Dikatakan Aminullah, kasus ini memerlukan perhatian dan penanganan konkrit dari Pemerintah Kota (Pemko) Banda Aceh, agar tidak menimbulkan keresahan publik.
Baca Juga: Jelang Lebaran, Ketua DPRK Aceh Utara Arafat Santuni Seribu Anak Yatim
"Kebanyakan anak di bawah umur dipaksa berjualan buah-buahan dari warung kopi ke warung kopi lain, ada juga berjualan di lampu lalulintas," ungkap Bang Ami, sapaan akrabnya.
Dijelaskan, menjamurnya anak-anak di bawah umur yang dipekerjakan dengan modus mengais rezeki. Tentunya, akan ada efek sosial yang dirasakan, terutama terhadap anak itu sendiri.

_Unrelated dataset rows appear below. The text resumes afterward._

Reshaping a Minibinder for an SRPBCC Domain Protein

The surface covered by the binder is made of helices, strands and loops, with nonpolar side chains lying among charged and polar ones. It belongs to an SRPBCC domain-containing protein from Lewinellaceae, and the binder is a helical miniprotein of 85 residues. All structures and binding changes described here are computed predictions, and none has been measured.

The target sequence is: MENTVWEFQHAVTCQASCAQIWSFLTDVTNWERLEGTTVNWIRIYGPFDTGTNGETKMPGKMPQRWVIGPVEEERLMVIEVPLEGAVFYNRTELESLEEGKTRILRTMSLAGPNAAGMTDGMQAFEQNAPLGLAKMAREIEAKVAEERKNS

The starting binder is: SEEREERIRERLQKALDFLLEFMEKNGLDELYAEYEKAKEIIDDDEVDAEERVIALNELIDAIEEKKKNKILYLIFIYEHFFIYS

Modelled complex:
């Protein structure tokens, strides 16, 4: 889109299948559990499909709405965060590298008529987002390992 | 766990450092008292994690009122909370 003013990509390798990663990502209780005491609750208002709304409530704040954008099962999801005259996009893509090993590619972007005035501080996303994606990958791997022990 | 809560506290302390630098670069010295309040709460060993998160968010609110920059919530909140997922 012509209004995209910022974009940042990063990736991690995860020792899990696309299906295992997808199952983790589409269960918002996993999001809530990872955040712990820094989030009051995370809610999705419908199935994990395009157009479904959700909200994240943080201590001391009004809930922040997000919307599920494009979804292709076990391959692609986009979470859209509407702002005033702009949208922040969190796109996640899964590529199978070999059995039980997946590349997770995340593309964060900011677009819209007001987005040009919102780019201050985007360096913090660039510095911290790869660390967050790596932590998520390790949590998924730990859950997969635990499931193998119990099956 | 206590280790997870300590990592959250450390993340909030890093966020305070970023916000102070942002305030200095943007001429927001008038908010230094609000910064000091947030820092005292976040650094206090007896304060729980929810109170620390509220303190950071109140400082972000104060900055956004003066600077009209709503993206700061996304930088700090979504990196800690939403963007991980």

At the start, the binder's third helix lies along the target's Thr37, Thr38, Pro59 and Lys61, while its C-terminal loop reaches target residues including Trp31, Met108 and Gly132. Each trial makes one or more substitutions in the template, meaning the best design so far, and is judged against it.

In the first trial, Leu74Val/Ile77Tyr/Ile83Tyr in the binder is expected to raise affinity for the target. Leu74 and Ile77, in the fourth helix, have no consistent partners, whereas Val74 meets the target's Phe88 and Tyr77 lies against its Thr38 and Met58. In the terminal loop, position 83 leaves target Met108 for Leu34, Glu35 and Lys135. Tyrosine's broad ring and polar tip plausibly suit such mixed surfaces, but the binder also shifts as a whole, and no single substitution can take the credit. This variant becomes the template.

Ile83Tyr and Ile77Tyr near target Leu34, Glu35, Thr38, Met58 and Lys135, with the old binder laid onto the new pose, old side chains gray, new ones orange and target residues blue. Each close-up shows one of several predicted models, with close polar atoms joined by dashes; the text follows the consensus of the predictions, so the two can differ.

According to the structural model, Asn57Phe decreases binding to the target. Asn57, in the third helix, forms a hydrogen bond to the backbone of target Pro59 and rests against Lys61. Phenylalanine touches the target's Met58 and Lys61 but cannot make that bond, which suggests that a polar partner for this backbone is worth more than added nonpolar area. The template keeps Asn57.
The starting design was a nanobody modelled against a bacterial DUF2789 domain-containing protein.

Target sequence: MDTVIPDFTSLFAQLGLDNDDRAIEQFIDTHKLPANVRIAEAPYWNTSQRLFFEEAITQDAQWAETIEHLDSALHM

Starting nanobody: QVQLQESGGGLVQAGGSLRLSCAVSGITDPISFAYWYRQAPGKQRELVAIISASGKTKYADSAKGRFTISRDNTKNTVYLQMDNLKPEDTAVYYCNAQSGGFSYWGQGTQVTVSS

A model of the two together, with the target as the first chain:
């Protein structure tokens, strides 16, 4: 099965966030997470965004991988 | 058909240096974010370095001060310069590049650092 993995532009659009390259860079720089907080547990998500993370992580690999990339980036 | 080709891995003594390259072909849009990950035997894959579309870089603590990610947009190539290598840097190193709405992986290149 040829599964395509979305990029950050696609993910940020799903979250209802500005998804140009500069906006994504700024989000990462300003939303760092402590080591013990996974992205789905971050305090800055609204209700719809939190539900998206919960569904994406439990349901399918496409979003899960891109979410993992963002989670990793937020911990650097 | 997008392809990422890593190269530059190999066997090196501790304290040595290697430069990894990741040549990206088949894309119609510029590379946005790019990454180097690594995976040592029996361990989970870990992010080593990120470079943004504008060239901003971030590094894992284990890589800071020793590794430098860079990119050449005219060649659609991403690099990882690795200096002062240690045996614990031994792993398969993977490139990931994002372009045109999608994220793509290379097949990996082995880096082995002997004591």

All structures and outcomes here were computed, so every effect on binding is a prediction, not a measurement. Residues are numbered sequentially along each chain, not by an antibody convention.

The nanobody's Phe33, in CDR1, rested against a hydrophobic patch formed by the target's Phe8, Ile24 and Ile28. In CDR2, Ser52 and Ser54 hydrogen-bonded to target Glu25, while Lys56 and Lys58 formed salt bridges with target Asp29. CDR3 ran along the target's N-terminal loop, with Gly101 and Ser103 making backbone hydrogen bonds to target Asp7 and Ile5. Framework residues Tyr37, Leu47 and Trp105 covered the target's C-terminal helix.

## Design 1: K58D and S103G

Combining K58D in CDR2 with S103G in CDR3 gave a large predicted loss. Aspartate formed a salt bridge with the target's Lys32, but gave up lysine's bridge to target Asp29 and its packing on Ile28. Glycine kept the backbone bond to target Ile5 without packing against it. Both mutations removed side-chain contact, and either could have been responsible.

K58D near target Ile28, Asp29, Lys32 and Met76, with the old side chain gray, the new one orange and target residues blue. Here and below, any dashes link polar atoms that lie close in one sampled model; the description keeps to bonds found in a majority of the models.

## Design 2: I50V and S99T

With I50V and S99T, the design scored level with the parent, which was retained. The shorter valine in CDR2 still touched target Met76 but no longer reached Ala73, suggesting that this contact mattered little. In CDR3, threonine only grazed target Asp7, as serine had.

"Eksploitasi ini telah merenggut hak kebebasan bagi anak, kita perlu perhatikan pemenuhan hak pendidikan, hak bermain anak, hak tumbuh kembang dan hak-hak lain," terang putra dari anggota DPR RI, Rafli Kande tersebut.
Baca Juga: Pemko Banda Aceh Janji Bayar Utang Rekanan Secara Bertahap
Lanjut Bang Ami, terhadap bidang yang bergerak di bidang sosial dan pengabdian masyarakat diminta untuk dapat menyelesaikan isu sosial tersebut dengan bijak. "Pemko Banda Aceh seakan-akan menutup mata terhadap fenomena sosial ini," tukasnya.
Padahal, sesuai dengan amanat UU nomor 35 Tahun 2014 Tentang Perlindungan Anak dan pasal 20 UU No. 35 Tahun 2014, eksploitasi anak telah melanggar aturan hukum.
"Kita berharap agar Pemko Banda Aceh menertibkan dan memploting anggaran untuk pembinaan sosial terhadap anak-anak yang dieksploitasi," tutupnya.